Democrats in Congress have been much less cautious. Senator Mark Warner of Virginia, a member of the Senate Banking Committee, criticised the administration's focus on the Trump $250 bill as detached from daily economic pressures.

'As Americans struggle with the rising cost of gas, groceries, housing, and health care, President Trump's priorities for taxpayer dollars are completely detached from the challenges families face every day,' he said.

Warner added that if the White House put 'even half as much energy into working to lower costs as it does into stoking the president's ego, American families wouldn't need that new $250 bill just to fill up their gas tanks.'

There is a second legal hurdle beyond the 1866 ban. Existing statute specifies which denominations may be printed and does not include $250. Wilson's bill would therefore have to amend more than one section of federal law and then secure majorities in both the House and the Senate, where 60 votes would be needed to overcome a filibuster.

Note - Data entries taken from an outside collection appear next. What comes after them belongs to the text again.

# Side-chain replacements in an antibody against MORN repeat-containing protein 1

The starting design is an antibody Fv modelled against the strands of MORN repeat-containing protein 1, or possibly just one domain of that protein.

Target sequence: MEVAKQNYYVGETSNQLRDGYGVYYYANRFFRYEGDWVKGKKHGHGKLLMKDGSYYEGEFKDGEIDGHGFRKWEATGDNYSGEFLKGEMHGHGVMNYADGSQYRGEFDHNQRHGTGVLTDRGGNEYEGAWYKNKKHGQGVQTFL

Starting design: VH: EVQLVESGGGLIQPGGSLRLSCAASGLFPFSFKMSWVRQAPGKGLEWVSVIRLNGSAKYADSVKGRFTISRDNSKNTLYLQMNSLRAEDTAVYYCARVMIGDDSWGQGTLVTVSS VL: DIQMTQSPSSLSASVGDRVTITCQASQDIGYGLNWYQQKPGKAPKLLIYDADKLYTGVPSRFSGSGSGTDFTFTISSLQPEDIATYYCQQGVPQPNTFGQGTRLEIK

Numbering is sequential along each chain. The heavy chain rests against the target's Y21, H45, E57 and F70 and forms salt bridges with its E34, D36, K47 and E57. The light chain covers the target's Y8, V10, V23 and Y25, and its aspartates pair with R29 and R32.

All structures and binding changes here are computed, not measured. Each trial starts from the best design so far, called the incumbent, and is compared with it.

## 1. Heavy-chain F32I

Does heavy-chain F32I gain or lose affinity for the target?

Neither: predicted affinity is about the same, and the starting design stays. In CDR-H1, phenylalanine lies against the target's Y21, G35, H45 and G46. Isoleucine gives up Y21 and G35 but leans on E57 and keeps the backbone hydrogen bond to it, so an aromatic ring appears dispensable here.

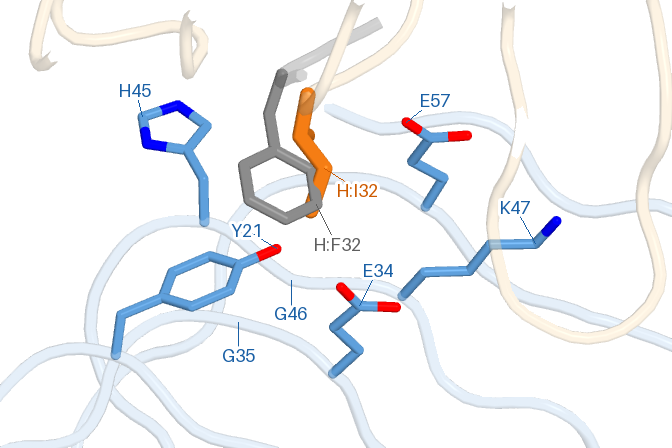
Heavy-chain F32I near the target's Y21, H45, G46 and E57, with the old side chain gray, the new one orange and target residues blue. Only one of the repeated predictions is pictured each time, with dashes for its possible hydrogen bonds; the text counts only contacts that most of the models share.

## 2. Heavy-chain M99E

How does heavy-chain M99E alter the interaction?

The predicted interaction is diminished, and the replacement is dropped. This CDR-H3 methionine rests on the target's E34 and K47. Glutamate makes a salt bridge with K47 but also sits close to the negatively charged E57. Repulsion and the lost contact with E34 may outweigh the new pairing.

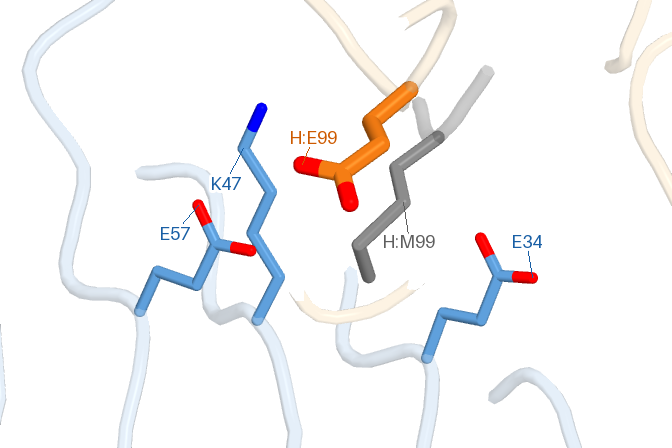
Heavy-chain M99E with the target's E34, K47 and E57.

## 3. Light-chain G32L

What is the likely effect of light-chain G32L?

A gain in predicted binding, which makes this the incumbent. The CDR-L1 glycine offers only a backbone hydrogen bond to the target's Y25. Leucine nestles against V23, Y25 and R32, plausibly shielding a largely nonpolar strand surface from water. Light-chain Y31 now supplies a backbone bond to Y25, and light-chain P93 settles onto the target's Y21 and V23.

Trump $250 Bill Fits A Broader Currency Push

Even without a new banknote, Trump's image is already being woven into US money and symbols. Treasury has announced a circulating $1 coin bearing a side portrait of the president to mark the 250th anniversary of the Declaration of Independence, along with a small batch of 24‑carat gold commemorative coins showing Trump leaning over the Resolute Desk in the Oval Office.

Both designs were unanimously approved by the Commission of Fine Arts, an advisory panel whose members were appointed by Trump.

Democratic lawmakers argue that the wider effort to mint and print Trump's likeness strains the spirit of the 1866 law, though commemorative coins sit outside the ban. Treasury points to a 2020 statute authorising special semiquincentennial coinage as its legal footing for the $1 pieces and the gold issues.

Separately, the department has confirmed that Trump's signature will start appearing on all new paper currency, beginning with the $100 bill (valued around £74) in June. Bessent has said that change is meant to mark the 250th anniversary rather than overturn the living‑portrait rule, since signatures are not defined in law as likenesses.

The Bureau of Engraving and Printing notes that developing a new note usually involves lengthy testing that 'can take years to successfully complete' and that designs are generally made public only six to eight months before launch, to allow global banks and cash‑handling businesses to prepare without giving counterfeiters too much of a head start.

Officials have already conceded it is unclear whether any Trump $250 bill could be ready in time for 4 July, even if Congress surprised everyone and moved quickly.

Federal law has, since 1866, prohibited the use of living people on US banknotes after a Treasury official, Spencer Clark, quietly put his own face on a 5‑cent note.

Today, the largest denomination in production is the $100 bill with Benjamin Franklin. Higher notes including $500, $1,000 and $10,000 (values around £370, £742, and £7,425) were discontinued in 1969; they remain legal tender but are mostly held by collectors rather than found in wallets.